** WHAT YOU ARE ASKED TO DO **
Copy each line below as it stands, but skip any picture it contains.

Records from a dataset
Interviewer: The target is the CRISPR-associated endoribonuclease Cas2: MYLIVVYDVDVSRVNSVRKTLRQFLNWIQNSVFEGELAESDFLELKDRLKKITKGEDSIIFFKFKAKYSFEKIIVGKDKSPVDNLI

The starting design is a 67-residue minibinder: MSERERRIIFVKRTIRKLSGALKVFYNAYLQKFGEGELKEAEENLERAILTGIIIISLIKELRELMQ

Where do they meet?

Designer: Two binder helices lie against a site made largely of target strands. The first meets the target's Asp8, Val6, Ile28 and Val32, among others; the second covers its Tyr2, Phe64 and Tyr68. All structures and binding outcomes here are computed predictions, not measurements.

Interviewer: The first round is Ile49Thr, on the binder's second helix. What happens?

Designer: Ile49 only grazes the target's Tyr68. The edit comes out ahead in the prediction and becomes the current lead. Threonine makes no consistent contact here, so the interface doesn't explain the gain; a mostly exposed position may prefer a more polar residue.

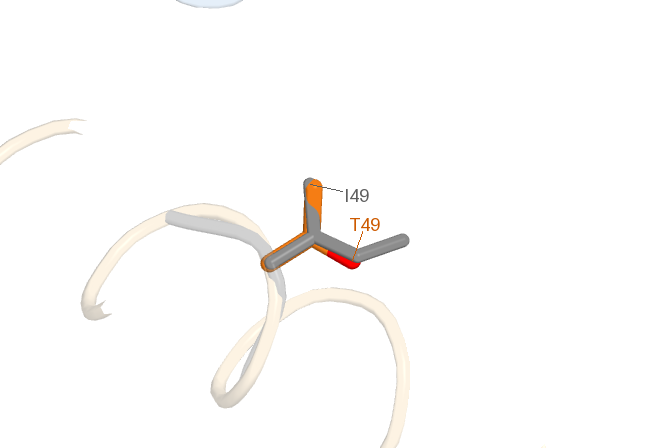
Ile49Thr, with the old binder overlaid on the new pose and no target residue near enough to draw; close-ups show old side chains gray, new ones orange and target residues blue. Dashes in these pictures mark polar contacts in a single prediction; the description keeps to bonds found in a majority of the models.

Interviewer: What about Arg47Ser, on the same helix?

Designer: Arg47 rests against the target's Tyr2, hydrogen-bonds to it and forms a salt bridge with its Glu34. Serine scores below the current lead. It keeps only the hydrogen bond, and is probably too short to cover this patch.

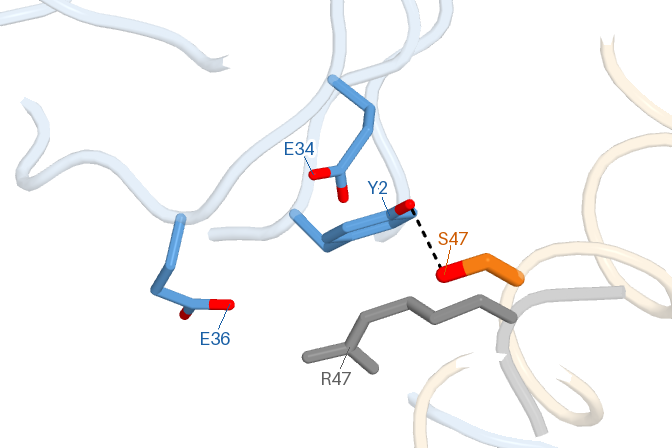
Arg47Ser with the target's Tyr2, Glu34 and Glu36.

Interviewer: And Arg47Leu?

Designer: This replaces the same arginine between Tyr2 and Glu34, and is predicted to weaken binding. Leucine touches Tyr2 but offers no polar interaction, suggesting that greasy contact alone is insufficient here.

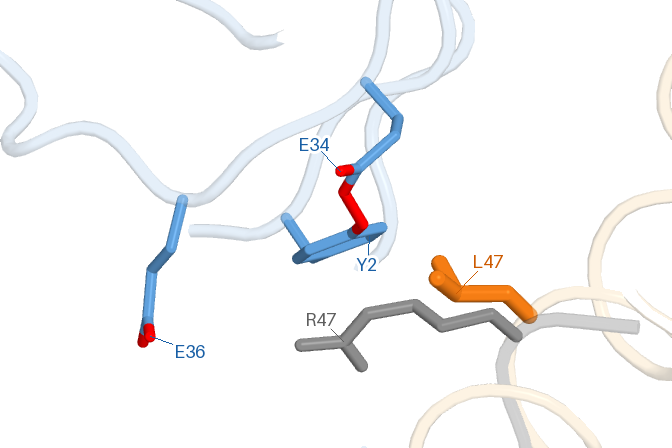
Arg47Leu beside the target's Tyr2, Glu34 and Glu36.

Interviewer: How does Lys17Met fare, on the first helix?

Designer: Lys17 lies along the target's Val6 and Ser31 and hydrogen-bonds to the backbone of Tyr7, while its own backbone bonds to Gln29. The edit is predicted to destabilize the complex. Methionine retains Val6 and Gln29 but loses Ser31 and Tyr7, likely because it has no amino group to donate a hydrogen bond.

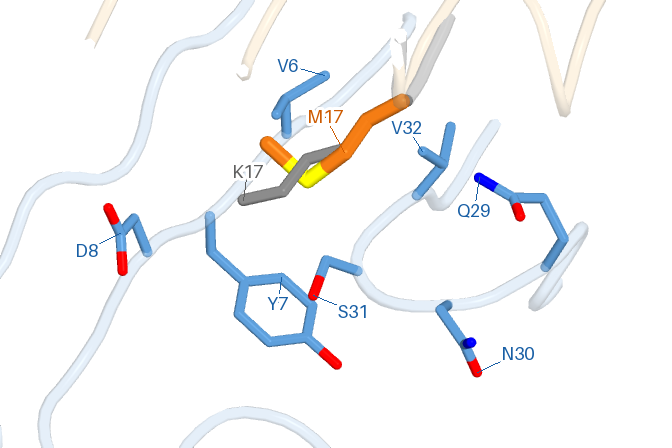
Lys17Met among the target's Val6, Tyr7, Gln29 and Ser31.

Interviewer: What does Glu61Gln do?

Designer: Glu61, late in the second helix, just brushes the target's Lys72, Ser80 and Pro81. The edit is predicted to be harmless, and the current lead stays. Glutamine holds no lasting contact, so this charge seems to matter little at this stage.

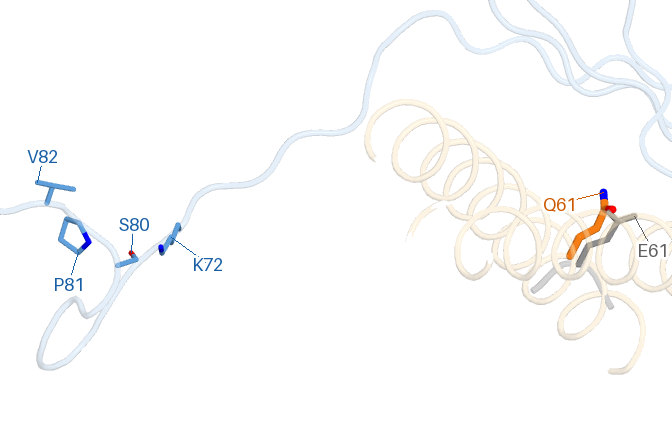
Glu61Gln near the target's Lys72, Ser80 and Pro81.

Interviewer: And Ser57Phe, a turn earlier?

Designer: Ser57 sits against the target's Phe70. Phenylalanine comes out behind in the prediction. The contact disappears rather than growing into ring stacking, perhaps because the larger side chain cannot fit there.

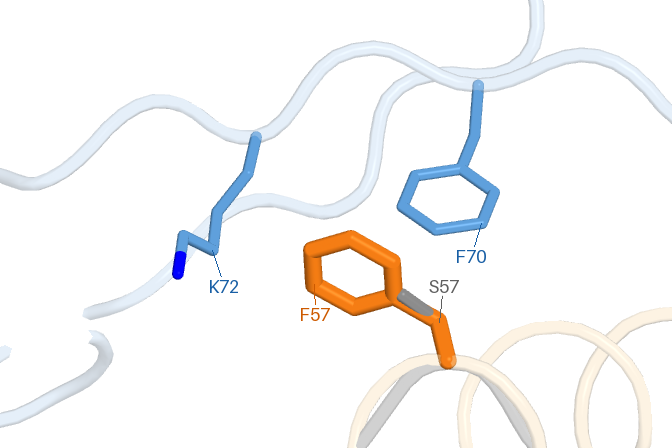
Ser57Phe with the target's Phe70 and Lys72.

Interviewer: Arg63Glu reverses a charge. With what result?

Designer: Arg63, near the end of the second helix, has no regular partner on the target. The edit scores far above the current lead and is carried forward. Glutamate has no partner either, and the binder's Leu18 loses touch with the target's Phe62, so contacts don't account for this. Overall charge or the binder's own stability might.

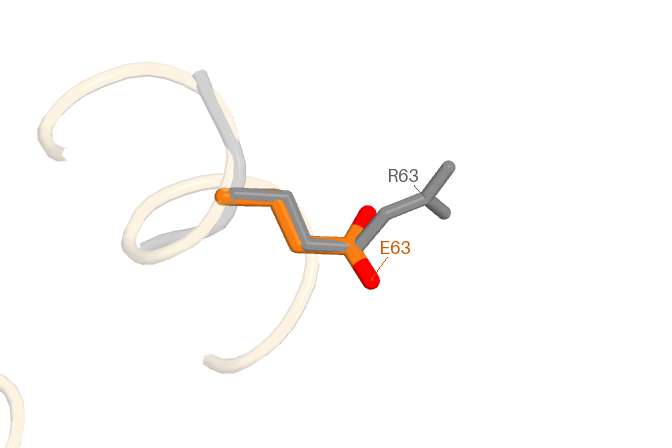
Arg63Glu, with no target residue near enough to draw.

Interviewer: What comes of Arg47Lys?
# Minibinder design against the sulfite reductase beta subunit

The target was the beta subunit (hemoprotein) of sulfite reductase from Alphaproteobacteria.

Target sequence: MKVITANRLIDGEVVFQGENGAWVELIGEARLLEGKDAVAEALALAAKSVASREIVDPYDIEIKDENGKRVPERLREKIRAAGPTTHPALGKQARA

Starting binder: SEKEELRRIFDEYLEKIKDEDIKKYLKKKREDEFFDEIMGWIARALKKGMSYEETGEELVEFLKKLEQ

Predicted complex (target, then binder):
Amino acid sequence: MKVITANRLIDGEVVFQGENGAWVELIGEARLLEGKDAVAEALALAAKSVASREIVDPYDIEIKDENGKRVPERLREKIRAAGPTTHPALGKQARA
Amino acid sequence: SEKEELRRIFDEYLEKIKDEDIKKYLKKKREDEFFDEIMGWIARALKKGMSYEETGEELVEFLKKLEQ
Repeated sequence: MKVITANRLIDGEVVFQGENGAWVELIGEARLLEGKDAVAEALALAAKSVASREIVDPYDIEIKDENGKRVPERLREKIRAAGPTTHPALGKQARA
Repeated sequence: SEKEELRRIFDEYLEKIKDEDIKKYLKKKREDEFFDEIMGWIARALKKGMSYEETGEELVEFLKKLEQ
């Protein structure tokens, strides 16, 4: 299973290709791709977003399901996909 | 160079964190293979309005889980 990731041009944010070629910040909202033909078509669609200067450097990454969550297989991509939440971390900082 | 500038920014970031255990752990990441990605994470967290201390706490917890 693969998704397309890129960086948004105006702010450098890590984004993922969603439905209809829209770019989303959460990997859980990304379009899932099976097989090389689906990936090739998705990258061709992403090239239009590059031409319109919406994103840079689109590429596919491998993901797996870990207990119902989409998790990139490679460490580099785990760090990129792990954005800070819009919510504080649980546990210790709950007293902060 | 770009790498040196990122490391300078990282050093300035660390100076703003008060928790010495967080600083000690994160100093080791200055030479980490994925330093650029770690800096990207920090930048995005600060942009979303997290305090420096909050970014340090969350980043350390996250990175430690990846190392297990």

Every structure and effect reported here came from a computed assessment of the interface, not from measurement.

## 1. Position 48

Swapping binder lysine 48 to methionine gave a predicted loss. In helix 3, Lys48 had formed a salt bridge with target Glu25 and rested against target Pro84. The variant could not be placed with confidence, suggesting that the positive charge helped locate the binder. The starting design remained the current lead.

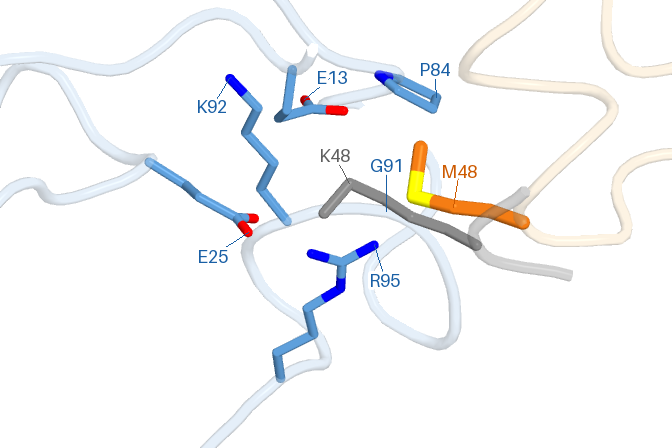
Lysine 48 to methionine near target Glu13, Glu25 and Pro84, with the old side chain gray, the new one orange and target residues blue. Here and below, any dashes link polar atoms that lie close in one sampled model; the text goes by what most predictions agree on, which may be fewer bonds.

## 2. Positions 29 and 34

** EXERCISE RESPONSE **
Interviewer: The target is the CRISPR-associated endoribonuclease Cas2: MYLIVVYDVDVSRVNSVRKTLRQFLNWIQNSVFEGELAESDFLELKDRLKKITKGEDSIIFFKFKAKYSFEKIIVGKDKSPVDNLI

The starting design is a 67-residue minibinder: MSERERRIIFVKRTIRKLSGALKVFYNAYLQKFGEGELKEAEENLERAILTGIIIISLIKELRELMQ

Where do they meet?

Designer: Two binder helices lie against a site made largely of target strands. The first meets the target's Asp8, Val6, Ile28 and Val32, among others; the second covers its Tyr2, Phe64 and Tyr68. All structures and binding outcomes here are computed predictions, not measurements.

Interviewer: The first round is Ile49Thr, on the binder's second helix. What happens?

Designer: Ile49 only grazes the target's Tyr68. The edit comes out ahead in the prediction and becomes the current lead. Threonine makes no consistent contact here, so the interface doesn't explain the gain; a mostly exposed position may prefer a more polar residue.

Ile49Thr, with the old binder overlaid on the new pose and no target residue near enough to draw; close-ups show old side chains gray, new ones orange and target residues blue. Dashes in these pictures mark polar contacts in a single prediction; the description keeps to bonds found in a majority of the models.

Interviewer: What about Arg47Ser, on the same helix?

Designer: Arg47 rests against the target's Tyr2, hydrogen-bonds to it and forms a salt bridge with its Glu34. Serine scores below the current lead. It keeps only the hydrogen bond, and is probably too short to cover this patch.

Arg47Ser with the target's Tyr2, Glu34 and Glu36.

Interviewer: And Arg47Leu?

Designer: This replaces the same arginine between Tyr2 and Glu34, and is predicted to weaken binding. Leucine touches Tyr2 but offers no polar interaction, suggesting that greasy contact alone is insufficient here.

Arg47Leu beside the target's Tyr2, Glu34 and Glu36.

Interviewer: How does Lys17Met fare, on the first helix?

Designer: Lys17 lies along the target's Val6 and Ser31 and hydrogen-bonds to the backbone of Tyr7, while its own backbone bonds to Gln29. The edit is predicted to destabilize the complex. Methionine retains Val6 and Gln29 but loses Ser31 and Tyr7, likely because it has no amino group to donate a hydrogen bond.

Lys17Met among the target's Val6, Tyr7, Gln29 and Ser31.

Interviewer: What does Glu61Gln do?

Designer: Glu61, late in the second helix, just brushes the target's Lys72, Ser80 and Pro81. The edit is predicted to be harmless, and the current lead stays. Glutamine holds no lasting contact, so this charge seems to matter little at this stage.

Glu61Gln near the target's Lys72, Ser80 and Pro81.

Interviewer: And Ser57Phe, a turn earlier?

Designer: Ser57 sits against the target's Phe70. Phenylalanine comes out behind in the prediction. The contact disappears rather than growing into ring stacking, perhaps because the larger side chain cannot fit there.

Ser57Phe with the target's Phe70 and Lys72.

Interviewer: Arg63Glu reverses a charge. With what result?

Designer: Arg63, near the end of the second helix, has no regular partner on the target. The edit scores far above the current lead and is carried forward. Glutamate has no partner either, and the binder's Leu18 loses touch with the target's Phe62, so contacts don't account for this. Overall charge or the binder's own stability might.

Arg63Glu, with no target residue near enough to draw.

Interviewer: What comes of Arg47Lys?
# Minibinder design against the sulfite reductase beta subunit

The target was the beta subunit (hemoprotein) of sulfite reductase from Alphaproteobacteria.

Target sequence: MKVITANRLIDGEVVFQGENGAWVELIGEARLLEGKDAVAEALALAAKSVASREIVDPYDIEIKDENGKRVPERLREKIRAAGPTTHPALGKQARA

Starting binder: SEKEELRRIFDEYLEKIKDEDIKKYLKKKREDEFFDEIMGWIARALKKGMSYEETGEELVEFLKKLEQ

Predicted complex (target, then binder):
Amino acid sequence: MKVITANRLIDGEVVFQGENGAWVELIGEARLLEGKDAVAEALALAAKSVASREIVDPYDIEIKDENGKRVPERLREKIRAAGPTTHPALGKQARA
Amino acid sequence: SEKEELRRIFDEYLEKIKDEDIKKYLKKKREDEFFDEIMGWIARALKKGMSYEETGEELVEFLKKLEQ
Repeated sequence: MKVITANRLIDGEVVFQGENGAWVELIGEARLLEGKDAVAEALALAAKSVASREIVDPYDIEIKDENGKRVPERLREKIRAAGPTTHPALGKQARA
Repeated sequence: SEKEELRRIFDEYLEKIKDEDIKKYLKKKREDEFFDEIMGWIARALKKGMSYEETGEELVEFLKKLEQ
């Protein structure tokens, strides 16, 4: 299973290709791709977003399901996909 | 160079964190293979309005889980 990731041009944010070629910040909202033909078509669609200067450097990454969550297989991509939440971390900082 | 500038920014970031255990752990990441990605994470967290201390706490917890 693969998704397309890129960086948004105006702010450098890590984004993922969603439905209809829209770019989303959460990997859980990304379009899932099976097989090389689906990936090739998705990258061709992403090239239009590059031409319109919406994103840079689109590429596919491998993901797996870990207990119902989409998790990139490679460490580099785990760090990129792990954005800070819009919510504080649980546990210790709950007293902060 | 770009790498040196990122490391300078990282050093300035660390100076703003008060928790010495967080600083000690994160100093080791200055030479980490994925330093650029770690800096990207920090930048995005600060942009979303997290305090420096909050970014340090969350980043350390996250990175430690990846190392297990």

Every structure and effect reported here came from a computed assessment of the interface, not from measurement.

## 1. Position 48

Swapping binder lysine 48 to methionine gave a predicted loss. In helix 3, Lys48 had formed a salt bridge with target Glu25 and rested against target Pro84. The variant could not be placed with confidence, suggesting that the positive charge helped locate the binder. The starting design remained the current lead.

Lysine 48 to methionine near target Glu13, Glu25 and Pro84, with the old side chain gray, the new one orange and target residues blue. Here and below, any dashes link polar atoms that lie close in one sampled model; the text goes by what most predictions agree on, which may be fewer bonds.

## 2. Positions 29 and 34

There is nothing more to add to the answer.